Я развязал пояс и взял в руку свой тайный уд. Оттянул крайнюю плоть, с которой предстояло расстаться во имя исполнения обязательства по Завету. Оценил чувствительность и продумал каждое действие: надо сесть на подстилку и зажать между ног плотную складку, чтобы крови было куда впитываться; инструменты, бинт, заживляющая присыпка и нитки для лигатуры должны лежать рядом. Все свершится этой ночью!
Я тщательно подготовился, зажег новые свечи, налил в кувшин ежевичной воды и проглотил рюмочку писко. Закрыл дверь и с грохотом задвинул засов: пусть домашние знают, что беспокоить меня нельзя. Потом разложил инструменты на столе, разделся и постелил на стул плотное покрывало. Пододвинул подсвечник поближе. Ну, пора начинать.
– Господь Бог мой, Бог Авраама, Исаака и Иакова, – прошептал я, – да укрепится этим знаком мой союз с Тобой и с Твоим народом.
Я провел ногтем по лезвию скальпеля: оно было гладким, без зазубрин, как того требовали правила, содержащиеся в книге Левит. Левой рукой оттянул крайнюю плоть, большим пальцем нащупал упругий край головки. Приставил скальпель к коже и аккуратно, точно опытный писарь, который проводит на листе ровную линию, начал делать надрез, стараясь вести лезвие вплотную к большому пальцу, чтобы случайно не задеть головку. Боль была невыносимой, но я сумел полностью сосредоточиться на работе. Крайняя плоть отделилась, я положил ее на блюдце и промокнул капли крови тряпицей, пропитанной теплой водой. Накладывать лигатуру не понадобилось, кровотечение не усиливалось.

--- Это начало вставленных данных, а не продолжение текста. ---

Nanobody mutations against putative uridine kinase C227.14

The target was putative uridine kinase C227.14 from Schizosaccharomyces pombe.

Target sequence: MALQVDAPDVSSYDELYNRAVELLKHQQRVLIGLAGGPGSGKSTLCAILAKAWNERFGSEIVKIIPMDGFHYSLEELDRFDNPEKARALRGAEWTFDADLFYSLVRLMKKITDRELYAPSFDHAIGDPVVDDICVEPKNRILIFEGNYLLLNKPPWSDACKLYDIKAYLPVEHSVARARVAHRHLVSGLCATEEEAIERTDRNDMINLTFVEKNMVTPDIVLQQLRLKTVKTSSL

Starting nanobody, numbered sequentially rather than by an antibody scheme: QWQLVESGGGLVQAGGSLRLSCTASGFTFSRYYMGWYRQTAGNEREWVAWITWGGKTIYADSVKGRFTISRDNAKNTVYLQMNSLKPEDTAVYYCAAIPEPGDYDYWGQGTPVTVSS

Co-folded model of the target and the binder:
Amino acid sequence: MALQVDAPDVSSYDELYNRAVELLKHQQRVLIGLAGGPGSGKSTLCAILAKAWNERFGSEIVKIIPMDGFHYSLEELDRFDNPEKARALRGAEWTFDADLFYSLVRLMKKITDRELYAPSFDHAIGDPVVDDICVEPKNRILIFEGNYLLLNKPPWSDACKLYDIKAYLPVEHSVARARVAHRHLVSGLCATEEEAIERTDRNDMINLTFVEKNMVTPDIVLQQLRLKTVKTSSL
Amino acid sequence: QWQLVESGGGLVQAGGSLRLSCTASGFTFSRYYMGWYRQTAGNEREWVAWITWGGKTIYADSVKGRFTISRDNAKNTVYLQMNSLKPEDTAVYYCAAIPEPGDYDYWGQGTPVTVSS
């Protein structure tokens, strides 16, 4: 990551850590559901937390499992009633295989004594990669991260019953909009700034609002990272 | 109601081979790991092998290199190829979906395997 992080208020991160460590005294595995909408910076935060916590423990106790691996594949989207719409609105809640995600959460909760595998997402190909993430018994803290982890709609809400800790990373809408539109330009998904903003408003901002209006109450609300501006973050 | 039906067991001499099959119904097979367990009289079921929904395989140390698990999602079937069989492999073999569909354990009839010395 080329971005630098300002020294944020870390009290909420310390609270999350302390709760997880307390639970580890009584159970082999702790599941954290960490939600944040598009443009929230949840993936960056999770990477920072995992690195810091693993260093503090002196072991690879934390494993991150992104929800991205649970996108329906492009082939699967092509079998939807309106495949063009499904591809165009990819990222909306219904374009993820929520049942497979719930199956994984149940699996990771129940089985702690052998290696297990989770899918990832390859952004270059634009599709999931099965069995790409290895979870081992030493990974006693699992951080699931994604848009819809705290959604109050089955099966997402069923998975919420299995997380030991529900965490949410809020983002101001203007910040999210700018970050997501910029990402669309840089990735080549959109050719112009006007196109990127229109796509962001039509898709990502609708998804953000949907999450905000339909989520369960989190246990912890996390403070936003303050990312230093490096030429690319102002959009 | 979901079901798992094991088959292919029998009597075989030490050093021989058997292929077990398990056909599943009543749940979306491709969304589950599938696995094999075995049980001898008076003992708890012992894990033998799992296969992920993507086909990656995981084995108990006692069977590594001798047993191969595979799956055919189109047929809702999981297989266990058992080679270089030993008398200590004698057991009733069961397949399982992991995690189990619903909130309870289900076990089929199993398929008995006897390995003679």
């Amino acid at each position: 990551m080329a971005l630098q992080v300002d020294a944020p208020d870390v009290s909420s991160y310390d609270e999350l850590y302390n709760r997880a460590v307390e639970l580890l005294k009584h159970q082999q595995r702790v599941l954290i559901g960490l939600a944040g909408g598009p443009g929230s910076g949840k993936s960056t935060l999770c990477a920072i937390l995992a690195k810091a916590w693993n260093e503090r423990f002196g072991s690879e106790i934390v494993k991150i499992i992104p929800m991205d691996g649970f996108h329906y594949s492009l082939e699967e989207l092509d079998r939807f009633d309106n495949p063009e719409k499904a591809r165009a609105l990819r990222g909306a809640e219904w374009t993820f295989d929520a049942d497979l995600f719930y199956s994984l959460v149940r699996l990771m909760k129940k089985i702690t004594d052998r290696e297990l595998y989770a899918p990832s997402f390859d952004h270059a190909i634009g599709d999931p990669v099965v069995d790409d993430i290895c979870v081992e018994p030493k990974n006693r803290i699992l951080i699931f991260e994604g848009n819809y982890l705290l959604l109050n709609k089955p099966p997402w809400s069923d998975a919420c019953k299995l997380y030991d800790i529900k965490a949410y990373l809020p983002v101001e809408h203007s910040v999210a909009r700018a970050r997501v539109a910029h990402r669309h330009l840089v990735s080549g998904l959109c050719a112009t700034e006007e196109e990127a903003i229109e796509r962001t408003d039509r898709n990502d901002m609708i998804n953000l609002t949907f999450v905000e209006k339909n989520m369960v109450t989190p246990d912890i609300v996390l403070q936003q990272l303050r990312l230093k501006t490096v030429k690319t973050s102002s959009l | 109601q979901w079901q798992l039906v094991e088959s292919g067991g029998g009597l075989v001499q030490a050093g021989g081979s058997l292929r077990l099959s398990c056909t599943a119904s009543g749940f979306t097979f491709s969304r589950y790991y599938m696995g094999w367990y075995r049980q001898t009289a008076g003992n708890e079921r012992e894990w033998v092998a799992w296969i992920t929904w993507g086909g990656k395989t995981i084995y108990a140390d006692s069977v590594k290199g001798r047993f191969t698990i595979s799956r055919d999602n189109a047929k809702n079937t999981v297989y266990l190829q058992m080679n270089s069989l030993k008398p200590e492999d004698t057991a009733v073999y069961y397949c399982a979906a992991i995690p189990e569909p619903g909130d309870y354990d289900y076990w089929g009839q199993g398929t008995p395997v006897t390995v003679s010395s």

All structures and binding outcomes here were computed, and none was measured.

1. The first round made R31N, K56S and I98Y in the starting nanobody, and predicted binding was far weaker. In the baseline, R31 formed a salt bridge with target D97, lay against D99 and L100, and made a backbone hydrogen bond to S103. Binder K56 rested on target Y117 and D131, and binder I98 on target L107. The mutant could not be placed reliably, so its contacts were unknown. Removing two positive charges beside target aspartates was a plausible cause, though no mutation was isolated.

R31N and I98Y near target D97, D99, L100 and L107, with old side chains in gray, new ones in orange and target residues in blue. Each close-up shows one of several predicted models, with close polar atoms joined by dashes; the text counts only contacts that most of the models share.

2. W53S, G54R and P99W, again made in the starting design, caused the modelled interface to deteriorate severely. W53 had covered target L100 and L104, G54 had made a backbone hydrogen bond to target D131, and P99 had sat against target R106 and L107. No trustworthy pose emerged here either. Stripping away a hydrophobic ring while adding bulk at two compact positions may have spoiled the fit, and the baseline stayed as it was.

Я сжал член, но высвободить головку не удалось – мешали остатки прозрачной кожицы и уздечка. Чтобы довершить операцию, нужны заостренные ножницы.
Раздвоение личности было абсолютным: обычно стоны пациента не волнуют врача, а лишь вдохновляют. Конечно, больно, но ничего не поделаешь: если хочешь исцелиться, надо терпеть. Оттянув пинцетом оболочку, я отделил и ее, снова приложил мокрую тряпицу. Рана кровила на удивление слабо. Теперь надо присыпать заживляющим порошком и забинтовать.